Question: I went to get my driver’s license and they asked me if I wanted to register to vote. You don’t have to be a citizen to get a California driver’s license. Isn’t it likely that lots of non-citizens are registering to vote at the DMV?

Answer: The National Voter Registration Act (Motor Voter) requires the Department of Motor Vehicles and certain social services agencies to offer their customers the opportunity to register to vote. The registration forms are highlighted, as are the instructions, to point out the necessity of being a U.S. citizen in order to be eligible to register. (EC § 2150) [Election Code--Ed.] If DMV has documentation from the applicant that indicates non-citizenship, employees are instructed to remind the applicant of the legal requirements and also make a notation on the card for the elections official to investigate. In addition, the Secretary of State’s Office has developed an official working relationship with the Immigration and Naturalization Service to check their files to ensure that non-citizens are not included on the voter registration files. [Our emphasis--Ed.]

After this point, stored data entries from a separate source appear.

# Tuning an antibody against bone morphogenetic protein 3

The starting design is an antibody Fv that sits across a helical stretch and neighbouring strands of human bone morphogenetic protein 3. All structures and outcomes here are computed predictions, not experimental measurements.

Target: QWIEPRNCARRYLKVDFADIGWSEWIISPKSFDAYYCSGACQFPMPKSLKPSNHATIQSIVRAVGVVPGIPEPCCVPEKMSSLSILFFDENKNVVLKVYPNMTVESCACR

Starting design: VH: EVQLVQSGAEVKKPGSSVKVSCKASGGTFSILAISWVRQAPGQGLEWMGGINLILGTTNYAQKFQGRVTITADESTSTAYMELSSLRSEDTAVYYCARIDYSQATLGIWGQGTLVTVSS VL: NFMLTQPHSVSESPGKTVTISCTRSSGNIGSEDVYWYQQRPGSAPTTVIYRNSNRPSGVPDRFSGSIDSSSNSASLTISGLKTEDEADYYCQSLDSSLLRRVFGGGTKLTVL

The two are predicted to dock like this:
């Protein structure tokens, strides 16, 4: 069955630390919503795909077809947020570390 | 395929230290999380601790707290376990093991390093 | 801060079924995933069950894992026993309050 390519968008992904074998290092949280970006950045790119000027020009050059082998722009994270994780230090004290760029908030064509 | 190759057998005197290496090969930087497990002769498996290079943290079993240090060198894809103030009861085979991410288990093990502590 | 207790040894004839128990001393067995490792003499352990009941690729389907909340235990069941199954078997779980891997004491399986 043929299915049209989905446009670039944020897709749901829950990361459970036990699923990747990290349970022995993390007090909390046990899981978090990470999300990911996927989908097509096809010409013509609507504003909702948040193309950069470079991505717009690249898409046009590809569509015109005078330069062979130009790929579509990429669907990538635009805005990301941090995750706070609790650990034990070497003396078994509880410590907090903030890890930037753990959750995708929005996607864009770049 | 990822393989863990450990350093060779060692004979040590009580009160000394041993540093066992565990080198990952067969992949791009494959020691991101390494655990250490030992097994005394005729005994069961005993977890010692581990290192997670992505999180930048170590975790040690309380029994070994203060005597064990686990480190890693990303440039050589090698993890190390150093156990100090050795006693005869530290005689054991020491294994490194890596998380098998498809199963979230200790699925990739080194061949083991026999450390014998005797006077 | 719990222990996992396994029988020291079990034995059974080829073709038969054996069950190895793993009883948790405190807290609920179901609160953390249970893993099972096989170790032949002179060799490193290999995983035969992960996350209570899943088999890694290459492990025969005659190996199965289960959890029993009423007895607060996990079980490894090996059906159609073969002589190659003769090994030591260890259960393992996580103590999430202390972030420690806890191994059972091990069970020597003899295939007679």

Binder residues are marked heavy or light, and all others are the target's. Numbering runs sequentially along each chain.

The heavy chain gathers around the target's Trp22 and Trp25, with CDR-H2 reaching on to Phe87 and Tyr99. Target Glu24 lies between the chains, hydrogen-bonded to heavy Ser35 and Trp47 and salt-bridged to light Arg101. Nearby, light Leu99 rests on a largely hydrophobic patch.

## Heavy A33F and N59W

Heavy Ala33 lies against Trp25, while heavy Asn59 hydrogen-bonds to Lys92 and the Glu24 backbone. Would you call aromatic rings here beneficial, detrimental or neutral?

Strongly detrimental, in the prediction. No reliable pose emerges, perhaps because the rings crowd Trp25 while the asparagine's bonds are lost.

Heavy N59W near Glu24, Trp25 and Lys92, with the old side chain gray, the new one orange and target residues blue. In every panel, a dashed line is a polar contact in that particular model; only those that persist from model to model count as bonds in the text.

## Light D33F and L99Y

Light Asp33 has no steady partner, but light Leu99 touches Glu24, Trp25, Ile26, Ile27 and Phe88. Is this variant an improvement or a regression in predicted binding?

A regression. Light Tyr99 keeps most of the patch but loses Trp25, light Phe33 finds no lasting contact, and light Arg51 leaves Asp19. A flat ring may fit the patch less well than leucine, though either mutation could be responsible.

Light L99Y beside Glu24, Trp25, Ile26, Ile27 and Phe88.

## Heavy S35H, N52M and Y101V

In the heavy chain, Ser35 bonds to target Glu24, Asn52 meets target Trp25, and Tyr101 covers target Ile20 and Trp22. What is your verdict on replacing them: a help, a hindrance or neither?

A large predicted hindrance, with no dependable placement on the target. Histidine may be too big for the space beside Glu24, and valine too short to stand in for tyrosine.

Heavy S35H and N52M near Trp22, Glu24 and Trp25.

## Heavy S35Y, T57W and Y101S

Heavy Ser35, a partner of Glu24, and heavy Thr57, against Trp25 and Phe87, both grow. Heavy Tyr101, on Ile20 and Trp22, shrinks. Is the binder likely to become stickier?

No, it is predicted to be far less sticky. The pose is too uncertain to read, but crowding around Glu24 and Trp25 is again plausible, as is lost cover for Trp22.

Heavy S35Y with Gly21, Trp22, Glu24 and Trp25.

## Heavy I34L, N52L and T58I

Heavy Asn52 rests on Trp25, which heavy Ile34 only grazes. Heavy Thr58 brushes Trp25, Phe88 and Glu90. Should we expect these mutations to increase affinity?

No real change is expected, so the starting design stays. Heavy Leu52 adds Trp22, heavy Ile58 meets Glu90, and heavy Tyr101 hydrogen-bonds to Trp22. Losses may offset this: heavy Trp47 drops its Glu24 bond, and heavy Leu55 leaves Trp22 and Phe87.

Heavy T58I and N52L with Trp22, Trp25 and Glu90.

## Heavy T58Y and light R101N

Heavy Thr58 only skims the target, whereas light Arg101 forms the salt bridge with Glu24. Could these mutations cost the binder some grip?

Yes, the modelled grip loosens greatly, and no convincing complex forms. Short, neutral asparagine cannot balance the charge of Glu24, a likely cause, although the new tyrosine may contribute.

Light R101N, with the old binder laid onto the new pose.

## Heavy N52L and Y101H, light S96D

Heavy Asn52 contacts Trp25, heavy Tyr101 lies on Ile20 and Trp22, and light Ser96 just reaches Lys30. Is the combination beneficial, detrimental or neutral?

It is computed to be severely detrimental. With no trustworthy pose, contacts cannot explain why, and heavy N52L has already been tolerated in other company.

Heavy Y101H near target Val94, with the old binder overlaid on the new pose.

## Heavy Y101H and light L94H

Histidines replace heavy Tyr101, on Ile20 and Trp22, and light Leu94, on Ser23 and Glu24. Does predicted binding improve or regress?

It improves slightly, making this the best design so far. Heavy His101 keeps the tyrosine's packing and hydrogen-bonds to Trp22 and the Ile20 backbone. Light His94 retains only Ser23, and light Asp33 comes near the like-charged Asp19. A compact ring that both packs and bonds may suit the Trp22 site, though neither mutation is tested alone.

The effectiveness of DMV admonitions is open to question, given that a group of DMV workers was caught recently selling driver's licenses to illegal immigrants (getting a driver's license is often the first step in establishing a false identity in the United States). As is the Secretary of State's "working relationship" with an overburdened, understaffed and badly managed INS--especially when civil rights and immigrant rights groups are poised to jump on even the slightest suggestion of "voter intimidation" or "violation of privacy." That's what happened when Bill Jones (Calif. State Secretary) sought to do a more thorough investigation of Orange County election rolls in the Sanchez-Dornan case.

There are other opportunities for abuse as well, some evidently perfectly "legal." For example, the NAACP (National Association for the Advancement for Colored People) has been drumming up voters in the nation's county jails, having registered 11,000 prisoners at last count. It appears that in many states, California included, "jailbirds" are eligible to vote--by absentee ballot, of course--even though incarcerated, provided they are not serving time or on parole for a felony. It is easy to imagine what effect prison gangs and other pressures for en bloc voting would have on these prisoner-voters, and which party benefits primarily from this process.

All this raises a legitimate question: Of what value to the democratic processes of society is the voice of a person who hasn't played by its rules?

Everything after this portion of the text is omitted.